• [Prompt]: Take the line that contains "Leu14 to Tyr, with" as the first line and the final line of the records as the last; return exactly those lines and the lines between.

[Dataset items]
====================

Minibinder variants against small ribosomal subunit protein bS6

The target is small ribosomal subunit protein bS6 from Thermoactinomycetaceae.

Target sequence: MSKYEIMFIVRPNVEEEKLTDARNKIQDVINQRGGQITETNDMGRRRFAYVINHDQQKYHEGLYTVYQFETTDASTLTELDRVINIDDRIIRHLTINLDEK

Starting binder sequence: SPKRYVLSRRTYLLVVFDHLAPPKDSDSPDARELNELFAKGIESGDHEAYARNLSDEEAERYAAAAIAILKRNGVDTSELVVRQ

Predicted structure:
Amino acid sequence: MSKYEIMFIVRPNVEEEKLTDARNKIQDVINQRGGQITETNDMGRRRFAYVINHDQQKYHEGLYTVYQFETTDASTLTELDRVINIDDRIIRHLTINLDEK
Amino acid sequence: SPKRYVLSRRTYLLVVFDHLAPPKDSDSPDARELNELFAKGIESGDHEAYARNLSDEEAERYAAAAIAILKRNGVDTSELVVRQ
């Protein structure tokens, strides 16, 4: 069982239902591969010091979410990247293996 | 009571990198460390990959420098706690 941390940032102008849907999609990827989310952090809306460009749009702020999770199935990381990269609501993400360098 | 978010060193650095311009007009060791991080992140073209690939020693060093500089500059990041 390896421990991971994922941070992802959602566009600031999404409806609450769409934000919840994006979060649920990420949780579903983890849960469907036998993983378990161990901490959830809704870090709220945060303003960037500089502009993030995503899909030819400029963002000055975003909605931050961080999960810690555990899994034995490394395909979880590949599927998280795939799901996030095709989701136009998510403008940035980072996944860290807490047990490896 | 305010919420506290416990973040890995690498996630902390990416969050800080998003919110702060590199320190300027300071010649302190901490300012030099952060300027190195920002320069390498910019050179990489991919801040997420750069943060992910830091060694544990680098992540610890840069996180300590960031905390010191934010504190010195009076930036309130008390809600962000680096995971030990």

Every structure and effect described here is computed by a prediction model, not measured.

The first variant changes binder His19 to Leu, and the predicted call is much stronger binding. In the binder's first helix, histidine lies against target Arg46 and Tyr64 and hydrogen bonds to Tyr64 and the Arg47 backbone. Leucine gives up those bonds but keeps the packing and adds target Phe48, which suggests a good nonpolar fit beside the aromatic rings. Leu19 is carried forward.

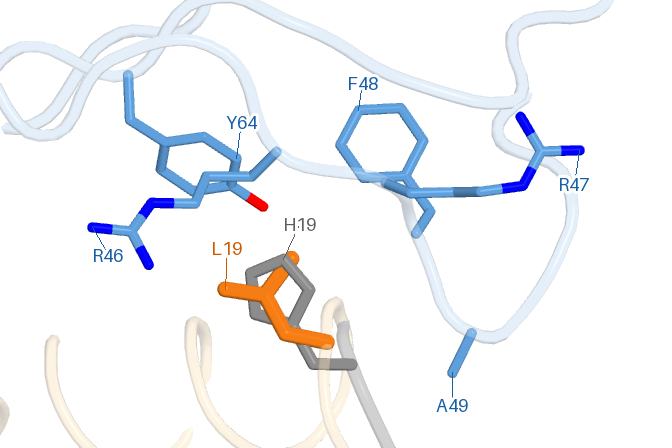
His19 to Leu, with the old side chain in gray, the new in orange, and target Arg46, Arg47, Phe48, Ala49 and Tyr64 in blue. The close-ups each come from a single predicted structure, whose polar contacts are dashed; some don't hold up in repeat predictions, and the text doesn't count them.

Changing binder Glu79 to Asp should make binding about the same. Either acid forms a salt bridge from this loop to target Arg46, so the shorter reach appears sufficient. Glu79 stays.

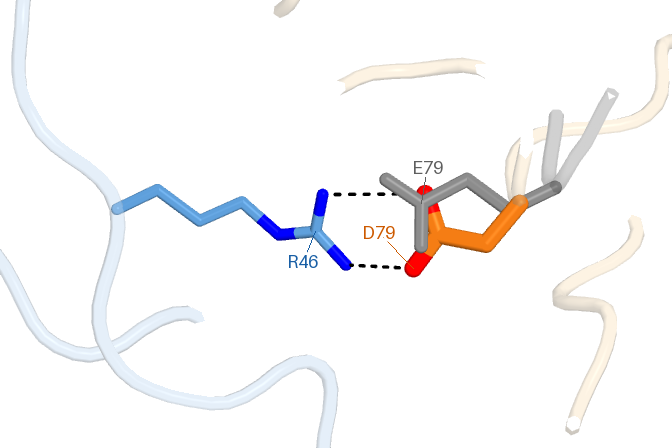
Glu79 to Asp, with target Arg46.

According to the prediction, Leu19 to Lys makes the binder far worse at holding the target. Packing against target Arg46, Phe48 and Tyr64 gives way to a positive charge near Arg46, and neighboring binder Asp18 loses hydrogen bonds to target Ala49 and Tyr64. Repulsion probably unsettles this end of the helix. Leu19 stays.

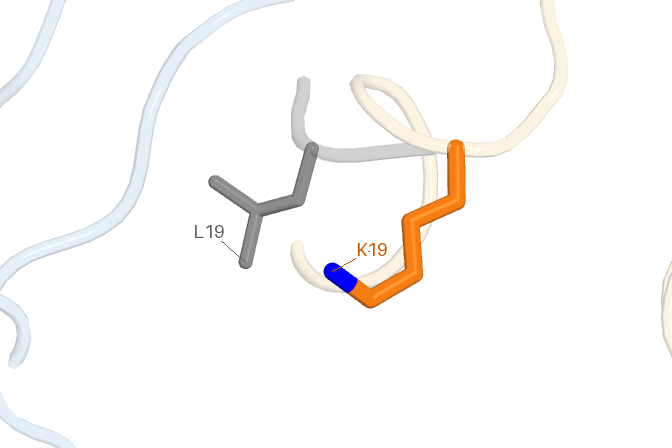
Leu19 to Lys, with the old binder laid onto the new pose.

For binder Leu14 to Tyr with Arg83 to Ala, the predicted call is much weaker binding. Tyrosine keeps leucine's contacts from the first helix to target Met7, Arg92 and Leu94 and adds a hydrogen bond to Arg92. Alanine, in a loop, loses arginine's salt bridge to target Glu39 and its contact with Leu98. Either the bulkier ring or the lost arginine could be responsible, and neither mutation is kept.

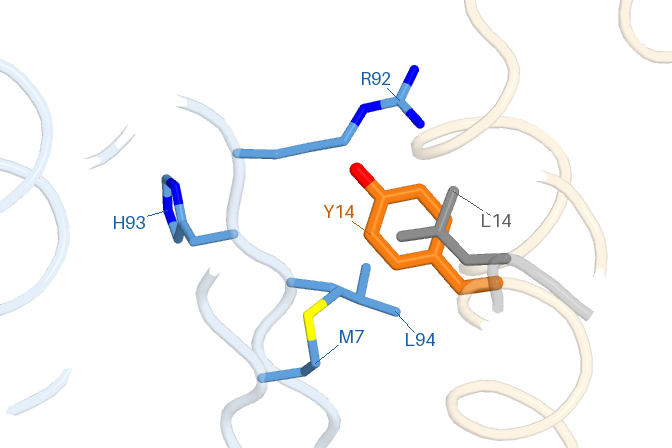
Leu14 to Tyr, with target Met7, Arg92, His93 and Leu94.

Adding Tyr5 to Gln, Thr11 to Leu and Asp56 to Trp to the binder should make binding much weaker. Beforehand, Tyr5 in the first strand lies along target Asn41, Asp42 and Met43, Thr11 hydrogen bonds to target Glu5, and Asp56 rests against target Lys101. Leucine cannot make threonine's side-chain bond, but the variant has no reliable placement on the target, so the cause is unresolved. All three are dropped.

====================

• [Task solution]:
Leu14 to Tyr, with target Met7, Arg92, His93 and Leu94.

Adding Tyr5 to Gln, Thr11 to Leu and Asp56 to Trp to the binder should make binding much weaker. Beforehand, Tyr5 in the first strand lies along target Asn41, Asp42 and Met43, Thr11 hydrogen bonds to target Glu5, and Asp56 rests against target Lys101. Leucine cannot make threonine's side-chain bond, but the variant has no reliable placement on the target, so the cause is unresolved. All three are dropped.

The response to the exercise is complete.